::: Records to process

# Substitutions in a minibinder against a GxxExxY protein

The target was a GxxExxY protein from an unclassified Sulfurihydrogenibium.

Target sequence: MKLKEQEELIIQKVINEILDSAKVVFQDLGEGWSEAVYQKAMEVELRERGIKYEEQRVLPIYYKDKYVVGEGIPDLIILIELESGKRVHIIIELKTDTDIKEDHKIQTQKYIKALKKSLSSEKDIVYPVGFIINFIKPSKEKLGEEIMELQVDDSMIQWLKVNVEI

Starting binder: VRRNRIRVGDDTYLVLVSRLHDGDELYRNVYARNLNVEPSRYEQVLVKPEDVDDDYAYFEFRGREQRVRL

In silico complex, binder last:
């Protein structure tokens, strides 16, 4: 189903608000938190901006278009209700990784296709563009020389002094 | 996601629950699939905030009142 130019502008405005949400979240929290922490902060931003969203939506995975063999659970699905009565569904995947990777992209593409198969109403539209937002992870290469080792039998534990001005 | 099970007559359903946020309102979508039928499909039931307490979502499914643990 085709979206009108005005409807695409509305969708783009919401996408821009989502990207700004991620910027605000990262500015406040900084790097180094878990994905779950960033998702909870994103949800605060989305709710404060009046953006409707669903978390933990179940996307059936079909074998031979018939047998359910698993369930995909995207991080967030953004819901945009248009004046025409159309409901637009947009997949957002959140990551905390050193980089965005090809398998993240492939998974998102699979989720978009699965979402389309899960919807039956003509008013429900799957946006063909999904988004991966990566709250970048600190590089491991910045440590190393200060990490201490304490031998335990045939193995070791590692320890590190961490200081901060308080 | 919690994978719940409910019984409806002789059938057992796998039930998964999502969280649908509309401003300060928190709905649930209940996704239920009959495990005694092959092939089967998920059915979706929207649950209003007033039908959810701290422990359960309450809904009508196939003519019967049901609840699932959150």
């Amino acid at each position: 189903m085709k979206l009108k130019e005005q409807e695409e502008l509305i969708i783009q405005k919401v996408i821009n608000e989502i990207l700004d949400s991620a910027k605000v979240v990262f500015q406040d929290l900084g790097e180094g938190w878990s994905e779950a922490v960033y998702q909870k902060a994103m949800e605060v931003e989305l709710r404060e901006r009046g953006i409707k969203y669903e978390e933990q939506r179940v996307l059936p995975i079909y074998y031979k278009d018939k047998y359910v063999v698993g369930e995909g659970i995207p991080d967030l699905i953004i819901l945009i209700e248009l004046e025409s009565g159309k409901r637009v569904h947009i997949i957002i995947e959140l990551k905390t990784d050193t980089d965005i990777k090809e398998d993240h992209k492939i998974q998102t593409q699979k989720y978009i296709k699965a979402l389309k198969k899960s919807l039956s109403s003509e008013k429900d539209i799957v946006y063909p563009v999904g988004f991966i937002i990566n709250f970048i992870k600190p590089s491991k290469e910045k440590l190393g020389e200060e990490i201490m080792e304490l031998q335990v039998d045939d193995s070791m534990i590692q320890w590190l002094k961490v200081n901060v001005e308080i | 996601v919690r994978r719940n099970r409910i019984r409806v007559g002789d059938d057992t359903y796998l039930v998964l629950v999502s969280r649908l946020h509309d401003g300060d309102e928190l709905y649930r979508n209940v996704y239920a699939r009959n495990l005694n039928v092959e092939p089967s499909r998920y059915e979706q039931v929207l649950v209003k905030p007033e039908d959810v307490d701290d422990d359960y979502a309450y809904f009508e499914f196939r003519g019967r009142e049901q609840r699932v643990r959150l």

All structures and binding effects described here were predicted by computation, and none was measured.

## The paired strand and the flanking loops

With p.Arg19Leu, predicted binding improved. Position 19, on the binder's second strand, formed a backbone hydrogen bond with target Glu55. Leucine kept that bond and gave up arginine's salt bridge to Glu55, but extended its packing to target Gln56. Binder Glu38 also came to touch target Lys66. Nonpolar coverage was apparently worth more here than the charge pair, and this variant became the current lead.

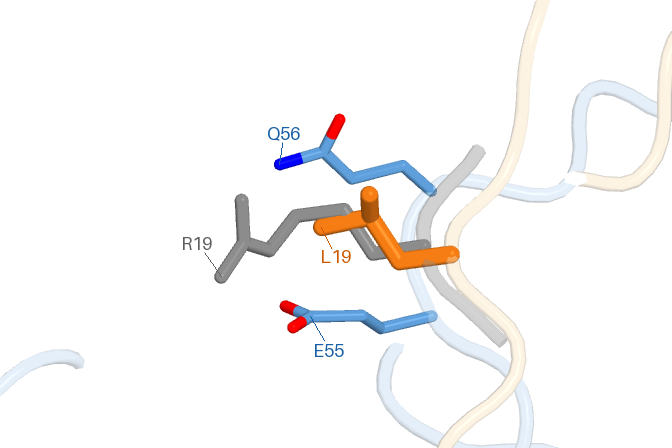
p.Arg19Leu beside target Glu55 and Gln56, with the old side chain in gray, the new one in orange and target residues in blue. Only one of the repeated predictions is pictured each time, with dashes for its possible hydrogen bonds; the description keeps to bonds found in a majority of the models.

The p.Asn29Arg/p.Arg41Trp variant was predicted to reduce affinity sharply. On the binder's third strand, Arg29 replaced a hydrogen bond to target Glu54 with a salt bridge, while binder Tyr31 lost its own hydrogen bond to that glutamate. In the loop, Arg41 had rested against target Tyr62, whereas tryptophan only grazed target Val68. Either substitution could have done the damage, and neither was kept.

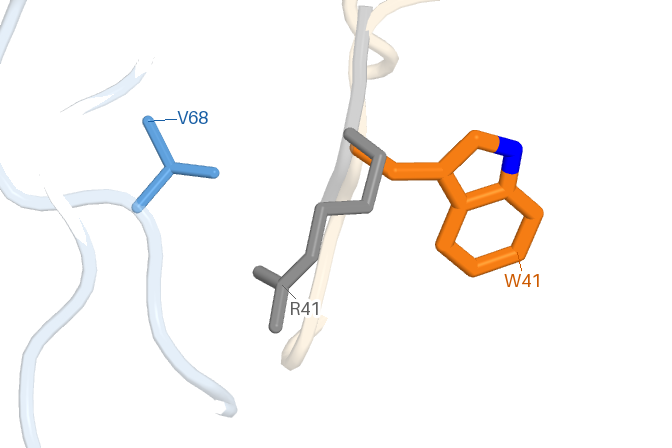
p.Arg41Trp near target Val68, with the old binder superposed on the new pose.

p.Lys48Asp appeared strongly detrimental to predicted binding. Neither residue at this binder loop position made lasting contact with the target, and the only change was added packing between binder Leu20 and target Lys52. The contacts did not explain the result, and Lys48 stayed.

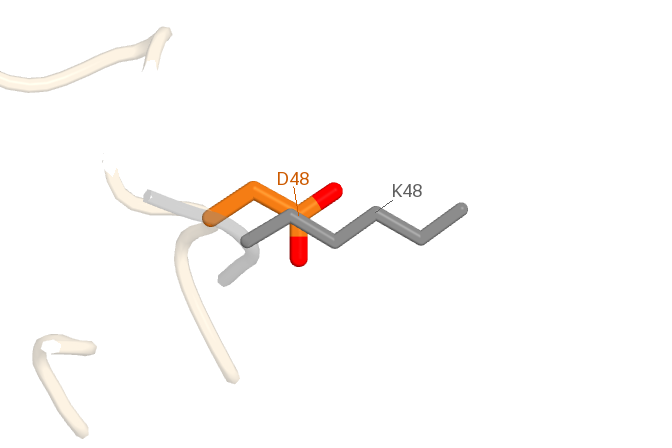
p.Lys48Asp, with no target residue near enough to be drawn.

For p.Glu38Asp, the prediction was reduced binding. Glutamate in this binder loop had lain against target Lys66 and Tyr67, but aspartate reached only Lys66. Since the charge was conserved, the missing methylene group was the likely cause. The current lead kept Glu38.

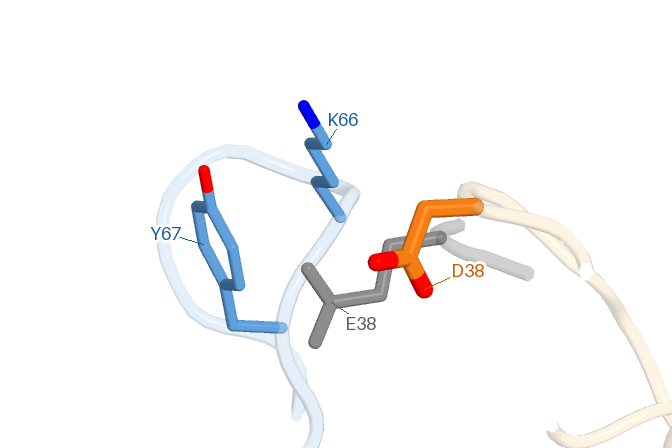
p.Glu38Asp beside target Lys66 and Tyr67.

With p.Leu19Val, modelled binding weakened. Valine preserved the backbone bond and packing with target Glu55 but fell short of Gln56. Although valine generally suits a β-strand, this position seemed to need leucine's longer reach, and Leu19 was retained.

::::::

# [Problem]
Word for word, restate the entries from the first line to the line that has "In silico complex, binder", both included, and nothing else.

# [Response]
# Substitutions in a minibinder against a GxxExxY protein

The target was a GxxExxY protein from an unclassified Sulfurihydrogenibium.

Target sequence: MKLKEQEELIIQKVINEILDSAKVVFQDLGEGWSEAVYQKAMEVELRERGIKYEEQRVLPIYYKDKYVVGEGIPDLIILIELESGKRVHIIIELKTDTDIKEDHKIQTQKYIKALKKSLSSEKDIVYPVGFIINFIKPSKEKLGEEIMELQVDDSMIQWLKVNVEI

Starting binder: VRRNRIRVGDDTYLVLVSRLHDGDELYRNVYARNLNVEPSRYEQVLVKPEDVDDDYAYFEFRGREQRVRL

In silico complex, binder last:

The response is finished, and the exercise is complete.